Railway Turnout Machines (RTMs) are mission-critical components of the railway transportation infrastructure, responsible for directing trains onto desired tracks. For safety assurance applications, especially in early-warning scenarios, RTM faults are expected to be detected as early as possible on a continuous 7x24 basis. However, limited emphasis has been placed on distributed model inference frameworks that can meet the inference latency and reliability requirements of such mission critical fault diagnosis systems. In this paper, an edge-cloud collaborative early-warning system is proposed to enable real-time and downtime-tolerant fault diagnosis of RTMs, providing a new paradigm for the deployment of models in safety-critical scenarios. Firstly, a modular fault diagnosis model is designed specifically for distributed deployment, which utilizes a hierarchical architecture consisting of the prior knowledge module, subordinate classifiers, and a fusion layer for enhanced accuracy and parallelism.
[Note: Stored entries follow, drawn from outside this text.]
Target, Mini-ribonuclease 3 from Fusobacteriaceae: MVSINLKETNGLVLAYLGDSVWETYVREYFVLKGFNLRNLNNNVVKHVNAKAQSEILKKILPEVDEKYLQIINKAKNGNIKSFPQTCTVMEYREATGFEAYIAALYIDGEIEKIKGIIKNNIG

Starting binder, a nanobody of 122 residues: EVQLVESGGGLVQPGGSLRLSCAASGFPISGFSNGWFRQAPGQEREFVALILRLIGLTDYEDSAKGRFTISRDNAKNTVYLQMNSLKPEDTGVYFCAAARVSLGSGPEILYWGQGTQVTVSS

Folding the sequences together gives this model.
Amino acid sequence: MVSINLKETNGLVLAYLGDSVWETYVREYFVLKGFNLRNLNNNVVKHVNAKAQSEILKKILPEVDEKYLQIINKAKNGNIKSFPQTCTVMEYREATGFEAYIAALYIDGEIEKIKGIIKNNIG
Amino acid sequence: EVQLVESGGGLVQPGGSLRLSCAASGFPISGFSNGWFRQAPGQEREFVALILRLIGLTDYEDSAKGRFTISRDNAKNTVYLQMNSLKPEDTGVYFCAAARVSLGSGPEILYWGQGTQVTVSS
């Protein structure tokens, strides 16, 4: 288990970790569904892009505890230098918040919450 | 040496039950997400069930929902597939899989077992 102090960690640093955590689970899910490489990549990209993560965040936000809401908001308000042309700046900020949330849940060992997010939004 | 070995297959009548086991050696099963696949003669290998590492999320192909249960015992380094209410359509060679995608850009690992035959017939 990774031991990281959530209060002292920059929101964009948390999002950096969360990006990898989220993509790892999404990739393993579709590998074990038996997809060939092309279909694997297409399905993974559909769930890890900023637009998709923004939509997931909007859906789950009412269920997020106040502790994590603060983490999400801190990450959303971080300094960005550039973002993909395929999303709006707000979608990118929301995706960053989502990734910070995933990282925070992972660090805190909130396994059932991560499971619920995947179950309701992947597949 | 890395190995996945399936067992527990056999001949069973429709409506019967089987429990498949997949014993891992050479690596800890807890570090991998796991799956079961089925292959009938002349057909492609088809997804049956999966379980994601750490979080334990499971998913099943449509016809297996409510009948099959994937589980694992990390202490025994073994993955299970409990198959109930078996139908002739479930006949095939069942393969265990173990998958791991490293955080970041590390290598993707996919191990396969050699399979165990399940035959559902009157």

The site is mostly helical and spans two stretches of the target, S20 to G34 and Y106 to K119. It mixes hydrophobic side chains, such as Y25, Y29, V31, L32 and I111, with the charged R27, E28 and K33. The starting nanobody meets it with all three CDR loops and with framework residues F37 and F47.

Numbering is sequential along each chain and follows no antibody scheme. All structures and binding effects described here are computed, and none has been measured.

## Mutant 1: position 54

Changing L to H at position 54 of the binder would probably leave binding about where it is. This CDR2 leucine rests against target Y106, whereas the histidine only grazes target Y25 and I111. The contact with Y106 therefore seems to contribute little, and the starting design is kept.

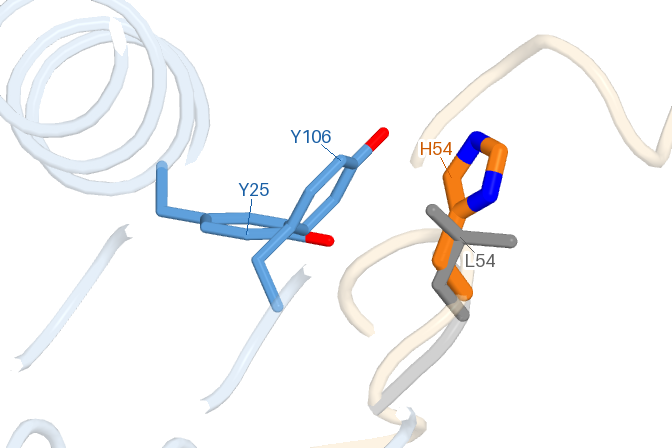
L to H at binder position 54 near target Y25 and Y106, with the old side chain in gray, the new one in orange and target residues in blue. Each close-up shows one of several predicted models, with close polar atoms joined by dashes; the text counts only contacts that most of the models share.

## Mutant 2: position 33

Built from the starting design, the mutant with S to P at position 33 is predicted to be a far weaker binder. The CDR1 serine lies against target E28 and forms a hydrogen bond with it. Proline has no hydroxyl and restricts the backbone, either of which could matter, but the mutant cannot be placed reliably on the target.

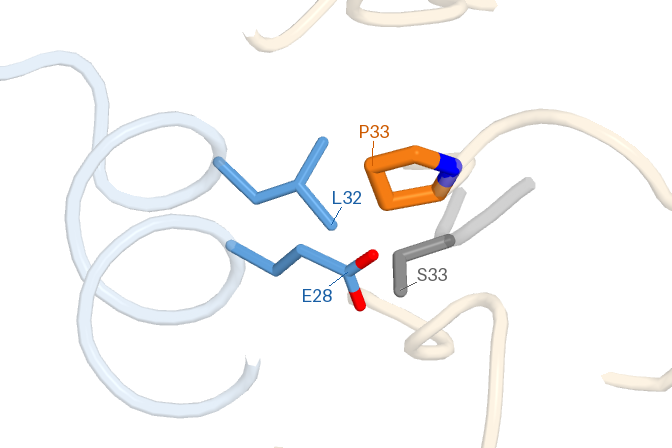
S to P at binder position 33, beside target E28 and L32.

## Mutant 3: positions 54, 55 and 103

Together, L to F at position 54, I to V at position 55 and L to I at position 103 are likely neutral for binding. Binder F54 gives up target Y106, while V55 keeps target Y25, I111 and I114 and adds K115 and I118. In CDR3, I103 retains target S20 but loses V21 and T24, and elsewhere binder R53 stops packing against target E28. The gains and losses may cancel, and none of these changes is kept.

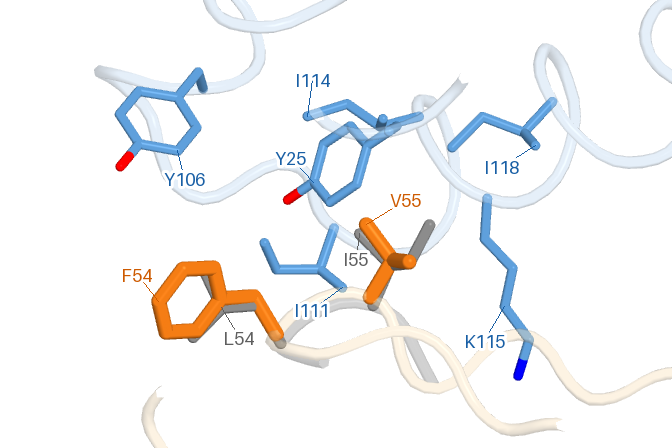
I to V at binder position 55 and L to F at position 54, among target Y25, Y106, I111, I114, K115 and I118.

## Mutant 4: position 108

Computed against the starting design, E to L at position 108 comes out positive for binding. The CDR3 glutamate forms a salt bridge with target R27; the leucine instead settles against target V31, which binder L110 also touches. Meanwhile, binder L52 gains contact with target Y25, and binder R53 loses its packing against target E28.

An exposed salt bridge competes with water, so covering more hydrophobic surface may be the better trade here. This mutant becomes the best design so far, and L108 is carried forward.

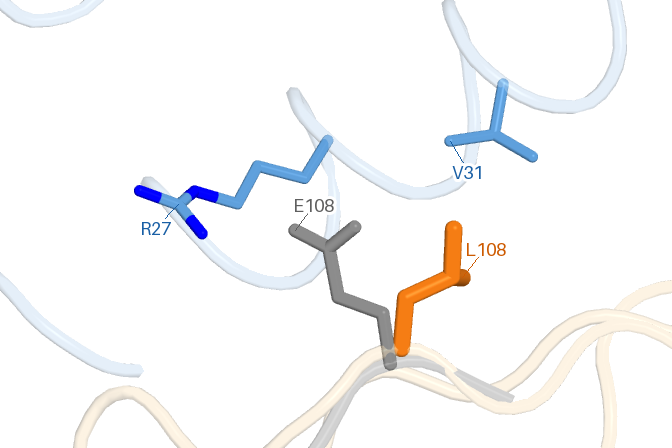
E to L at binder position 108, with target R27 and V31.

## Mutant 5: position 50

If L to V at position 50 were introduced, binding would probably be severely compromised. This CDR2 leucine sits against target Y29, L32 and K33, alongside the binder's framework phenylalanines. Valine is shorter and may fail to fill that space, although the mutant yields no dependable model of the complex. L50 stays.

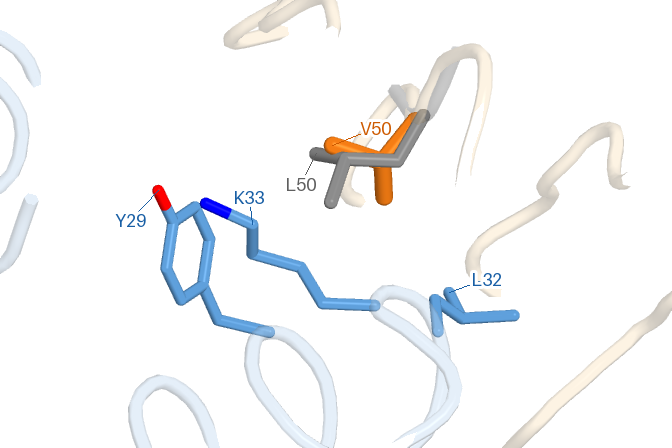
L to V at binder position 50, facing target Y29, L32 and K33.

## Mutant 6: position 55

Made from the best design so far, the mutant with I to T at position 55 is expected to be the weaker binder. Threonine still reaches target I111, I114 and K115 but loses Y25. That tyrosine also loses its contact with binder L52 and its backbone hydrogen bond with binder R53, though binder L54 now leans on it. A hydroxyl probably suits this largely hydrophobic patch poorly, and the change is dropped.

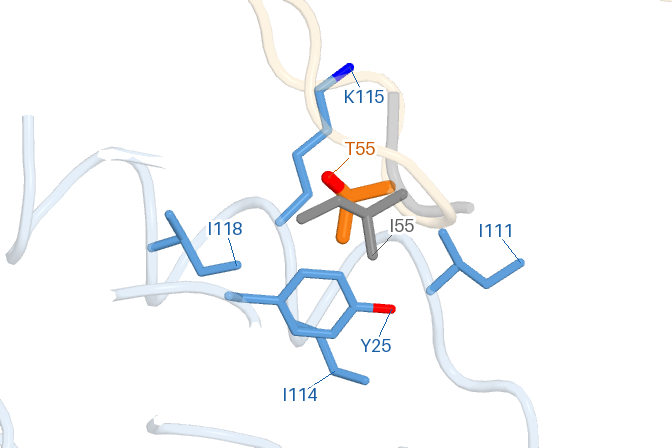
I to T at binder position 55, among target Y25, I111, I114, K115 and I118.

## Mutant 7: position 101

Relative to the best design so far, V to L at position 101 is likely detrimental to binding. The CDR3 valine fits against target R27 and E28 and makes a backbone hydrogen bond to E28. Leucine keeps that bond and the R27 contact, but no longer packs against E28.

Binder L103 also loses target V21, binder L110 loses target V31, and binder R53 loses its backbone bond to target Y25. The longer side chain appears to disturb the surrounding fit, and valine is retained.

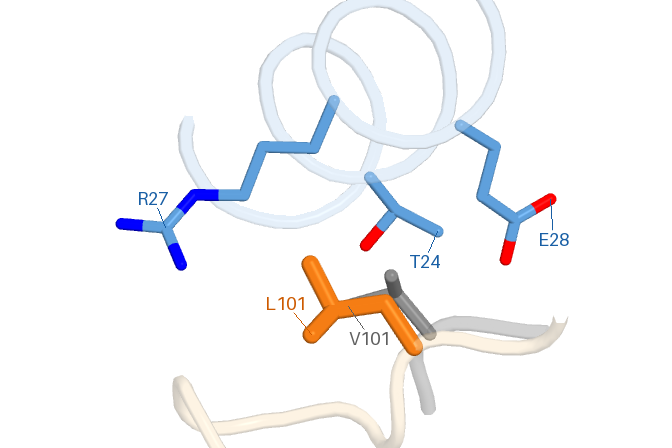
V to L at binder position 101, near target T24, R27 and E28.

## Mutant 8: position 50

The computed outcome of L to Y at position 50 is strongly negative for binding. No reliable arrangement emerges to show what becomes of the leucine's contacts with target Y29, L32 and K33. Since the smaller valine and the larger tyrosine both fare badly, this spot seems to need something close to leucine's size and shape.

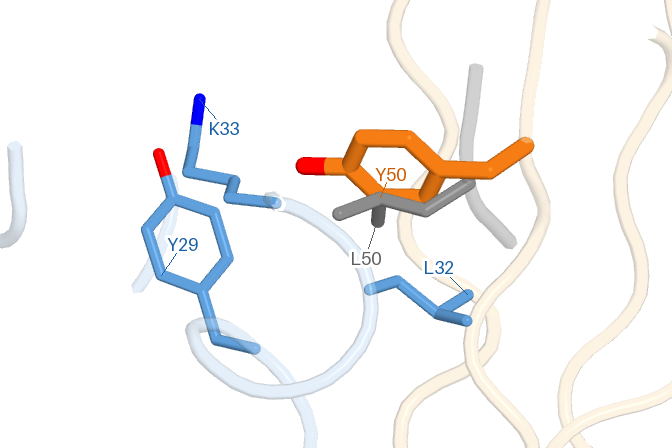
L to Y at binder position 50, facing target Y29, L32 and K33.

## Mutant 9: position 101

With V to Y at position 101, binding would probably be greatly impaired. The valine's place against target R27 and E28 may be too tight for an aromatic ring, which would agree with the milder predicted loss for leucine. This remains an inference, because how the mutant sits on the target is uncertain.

Then, a cloud-edge collaborative framework leveraging pipeline parallelism, namely CEC-PA, is developed to minimize the overhead resulting from distributed task execution and context exchange by strategically partitioning and offloading model components across cloud and edge. Additionally, an election consensus mechanism is implemented within CEC-PA to ensure system robustness during coordinator node downtime. Comparative experiments and ablation studies are conducted to validate the effectiveness of the proposed distributed fault diagnosis approach. Our ensemble-based fault diagnosis model achieves a remarkable 97.4% accuracy on a real-world dataset collected by Nanjing Metro in Jiangsu Province, China. Meanwhile, CEC-PA demonstrates superior recovery proficiency during node disruptions and speed-up ranging from 1.98x to 7.93x in total inference time compared to its counterparts.

翻译：铁路道岔转辙机（RTMs）是铁路运输基础设施中的关键任务组件，负责引导列车驶入预定轨道。对于安全保障应用，尤其是在预警场景中，需要以连续7x24小时为基础，尽可能早地检测出RTM故障。然而，目前能够满足此类关键任务故障诊断系统推理延迟和可靠性要求的分布式模型推理框架尚未得到充分重视。本文提出了一种边云协同预警系统，以实现RTMs的实时与容宕故障诊断，为安全关键场景下的模型部署提供了新范式。首先，专门为分布式部署设计了一个模块化故障诊断模型，该模型采用分层架构，包含先验知识模块、从属分类器以及一个融合层，以提升准确性和并行性。随后，开发了一个利用管道并行技术的边云协同框架，即CEC-PA，通过策略性地在云端和边缘划分与卸载模型组件，以最小化分布式任务执行和上下文交换带来的开销。此外，CEC-PA内部实现了一种选举共识机制，以确保在协调节点宕机期间系统的鲁棒性。通过对比实验和消融研究验证了所提出的分布式故障诊断方法的有效性。我们基于集成学习的故障诊断模型在中国江苏省南京地铁采集的真实数据集上取得了97.4%的优异准确率。同时，与其他方案相比，CEC-PA在节点中断期间展现出卓越的恢复能力，并且总推理时间实现了1.98倍至7.93倍的加速。